1.   To increase the ability of the student to think critically.
2.   To practice the scientific method of investigation.
3.   To appreciate and practice experimentation and observation and their importance in scientific investigations.
4.   To practice accurate scientific data collecting techniques and the importance of accurate data collection.
5.   To practice methodical study and work habits.
6.   To understand fossils as ancient organisms and understand the evolutionary and ecological principles which shaped ancient life.
7.   To understand fossils as geological tools for determining geologic time and recognizing paleoenvironments.
8.   To understand how fossils can be used to solve geologic problems.

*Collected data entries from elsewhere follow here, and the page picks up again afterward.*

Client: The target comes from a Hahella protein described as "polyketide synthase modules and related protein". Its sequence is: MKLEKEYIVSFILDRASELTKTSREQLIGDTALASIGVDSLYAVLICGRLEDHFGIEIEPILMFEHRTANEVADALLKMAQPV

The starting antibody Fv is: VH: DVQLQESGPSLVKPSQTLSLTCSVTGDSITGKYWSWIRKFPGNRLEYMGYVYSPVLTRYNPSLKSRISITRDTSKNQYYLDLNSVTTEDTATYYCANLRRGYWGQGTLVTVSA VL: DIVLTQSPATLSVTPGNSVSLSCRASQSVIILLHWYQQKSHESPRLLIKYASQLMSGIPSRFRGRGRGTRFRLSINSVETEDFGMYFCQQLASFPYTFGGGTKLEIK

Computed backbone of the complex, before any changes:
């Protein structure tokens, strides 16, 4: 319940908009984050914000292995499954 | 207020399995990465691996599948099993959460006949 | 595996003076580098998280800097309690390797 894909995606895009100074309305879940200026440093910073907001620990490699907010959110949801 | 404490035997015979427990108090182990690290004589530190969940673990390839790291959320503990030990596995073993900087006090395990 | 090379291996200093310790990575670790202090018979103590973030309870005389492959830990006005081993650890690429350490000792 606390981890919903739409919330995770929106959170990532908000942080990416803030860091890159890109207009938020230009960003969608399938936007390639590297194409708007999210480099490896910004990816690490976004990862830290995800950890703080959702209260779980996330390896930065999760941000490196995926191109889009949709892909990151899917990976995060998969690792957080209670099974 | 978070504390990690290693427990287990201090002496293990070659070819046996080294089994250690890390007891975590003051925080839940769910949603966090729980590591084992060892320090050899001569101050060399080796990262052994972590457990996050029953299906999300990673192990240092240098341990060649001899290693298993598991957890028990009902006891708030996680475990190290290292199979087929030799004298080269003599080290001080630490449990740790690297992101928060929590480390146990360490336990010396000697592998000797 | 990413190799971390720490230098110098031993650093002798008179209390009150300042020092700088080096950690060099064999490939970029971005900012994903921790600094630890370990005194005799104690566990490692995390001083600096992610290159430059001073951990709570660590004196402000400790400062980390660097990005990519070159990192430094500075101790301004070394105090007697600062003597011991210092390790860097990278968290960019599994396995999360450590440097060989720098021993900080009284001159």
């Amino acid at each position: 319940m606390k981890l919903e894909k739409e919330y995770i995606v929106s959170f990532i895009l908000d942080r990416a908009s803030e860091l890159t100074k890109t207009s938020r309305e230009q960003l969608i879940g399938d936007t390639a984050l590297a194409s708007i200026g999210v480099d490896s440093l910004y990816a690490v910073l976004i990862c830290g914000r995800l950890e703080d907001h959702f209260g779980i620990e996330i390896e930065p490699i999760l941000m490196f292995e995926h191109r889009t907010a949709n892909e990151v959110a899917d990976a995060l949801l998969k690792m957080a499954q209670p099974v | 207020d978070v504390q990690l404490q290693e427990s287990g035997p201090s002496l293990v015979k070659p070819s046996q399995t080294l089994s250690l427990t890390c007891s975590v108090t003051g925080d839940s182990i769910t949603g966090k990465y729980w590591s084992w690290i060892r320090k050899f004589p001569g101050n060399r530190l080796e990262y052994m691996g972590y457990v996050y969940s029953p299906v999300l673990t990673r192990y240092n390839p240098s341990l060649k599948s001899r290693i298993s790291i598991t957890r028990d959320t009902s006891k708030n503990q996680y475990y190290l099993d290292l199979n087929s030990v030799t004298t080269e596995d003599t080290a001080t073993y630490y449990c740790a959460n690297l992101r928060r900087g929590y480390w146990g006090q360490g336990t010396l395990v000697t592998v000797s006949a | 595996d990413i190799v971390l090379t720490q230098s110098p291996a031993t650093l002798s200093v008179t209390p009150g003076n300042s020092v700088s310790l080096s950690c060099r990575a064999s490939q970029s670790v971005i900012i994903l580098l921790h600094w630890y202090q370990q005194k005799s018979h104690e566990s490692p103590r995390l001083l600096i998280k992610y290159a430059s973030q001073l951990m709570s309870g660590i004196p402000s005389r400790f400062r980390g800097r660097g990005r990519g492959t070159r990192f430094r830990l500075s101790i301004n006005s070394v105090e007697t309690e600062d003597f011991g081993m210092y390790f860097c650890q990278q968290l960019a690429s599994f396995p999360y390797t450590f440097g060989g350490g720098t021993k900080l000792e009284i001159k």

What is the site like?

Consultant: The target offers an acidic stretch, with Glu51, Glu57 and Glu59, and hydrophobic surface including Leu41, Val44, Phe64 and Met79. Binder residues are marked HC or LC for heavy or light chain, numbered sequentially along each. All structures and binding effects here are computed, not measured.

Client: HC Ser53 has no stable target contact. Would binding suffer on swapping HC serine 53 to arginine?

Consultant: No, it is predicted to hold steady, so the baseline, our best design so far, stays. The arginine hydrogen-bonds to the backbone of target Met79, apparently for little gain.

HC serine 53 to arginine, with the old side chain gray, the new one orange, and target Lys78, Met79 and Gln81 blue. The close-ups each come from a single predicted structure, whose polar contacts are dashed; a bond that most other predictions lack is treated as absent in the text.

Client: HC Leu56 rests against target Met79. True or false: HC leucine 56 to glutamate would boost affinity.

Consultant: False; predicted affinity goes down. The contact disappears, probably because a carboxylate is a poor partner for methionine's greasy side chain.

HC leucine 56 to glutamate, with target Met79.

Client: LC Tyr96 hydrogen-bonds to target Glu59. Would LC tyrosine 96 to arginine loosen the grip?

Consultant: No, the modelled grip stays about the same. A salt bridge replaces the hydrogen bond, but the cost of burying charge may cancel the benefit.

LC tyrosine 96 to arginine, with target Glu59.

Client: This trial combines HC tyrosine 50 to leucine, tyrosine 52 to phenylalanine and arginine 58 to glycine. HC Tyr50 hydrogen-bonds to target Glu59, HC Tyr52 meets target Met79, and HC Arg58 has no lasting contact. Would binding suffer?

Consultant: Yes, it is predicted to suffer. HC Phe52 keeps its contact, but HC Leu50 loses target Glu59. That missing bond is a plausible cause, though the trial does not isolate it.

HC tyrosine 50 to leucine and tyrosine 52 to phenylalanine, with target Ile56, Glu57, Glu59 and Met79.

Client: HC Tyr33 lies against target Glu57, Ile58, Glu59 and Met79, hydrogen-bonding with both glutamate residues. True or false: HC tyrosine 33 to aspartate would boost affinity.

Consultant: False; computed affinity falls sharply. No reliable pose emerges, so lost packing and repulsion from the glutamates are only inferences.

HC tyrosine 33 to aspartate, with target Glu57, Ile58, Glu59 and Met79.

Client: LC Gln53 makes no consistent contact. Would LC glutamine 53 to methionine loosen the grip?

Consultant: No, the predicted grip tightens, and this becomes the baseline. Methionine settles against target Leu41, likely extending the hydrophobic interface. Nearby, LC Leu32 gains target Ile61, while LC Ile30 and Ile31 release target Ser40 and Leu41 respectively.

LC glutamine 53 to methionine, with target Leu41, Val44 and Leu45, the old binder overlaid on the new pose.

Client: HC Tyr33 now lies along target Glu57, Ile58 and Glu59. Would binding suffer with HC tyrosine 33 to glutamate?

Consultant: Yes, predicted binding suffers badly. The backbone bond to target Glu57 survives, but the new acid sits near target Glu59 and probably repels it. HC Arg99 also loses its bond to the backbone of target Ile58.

9.   To learn the basic morphologic characteristics of the major groups of fossils.
10. To understand the systematics and taxonomy of the major groups of fossils.

SPECIAL PROJECTS TO BE INCLUDED IN THE COURSE

1.  Geologic field trips to study local paleontology.
2.  Field trips to museums or other points of paleontologic interest.
3.  Term paper.
NOTE:  THE INSTRUCTOR, DIVISION, OR UNIVERSITY MAY MODIFY ANY OF THE ABOVE IN ORDER TO BETTER SERVE THE OBJECTIVES OF THE COURSE, THE STUDENT, AND THE UNIVERSITY!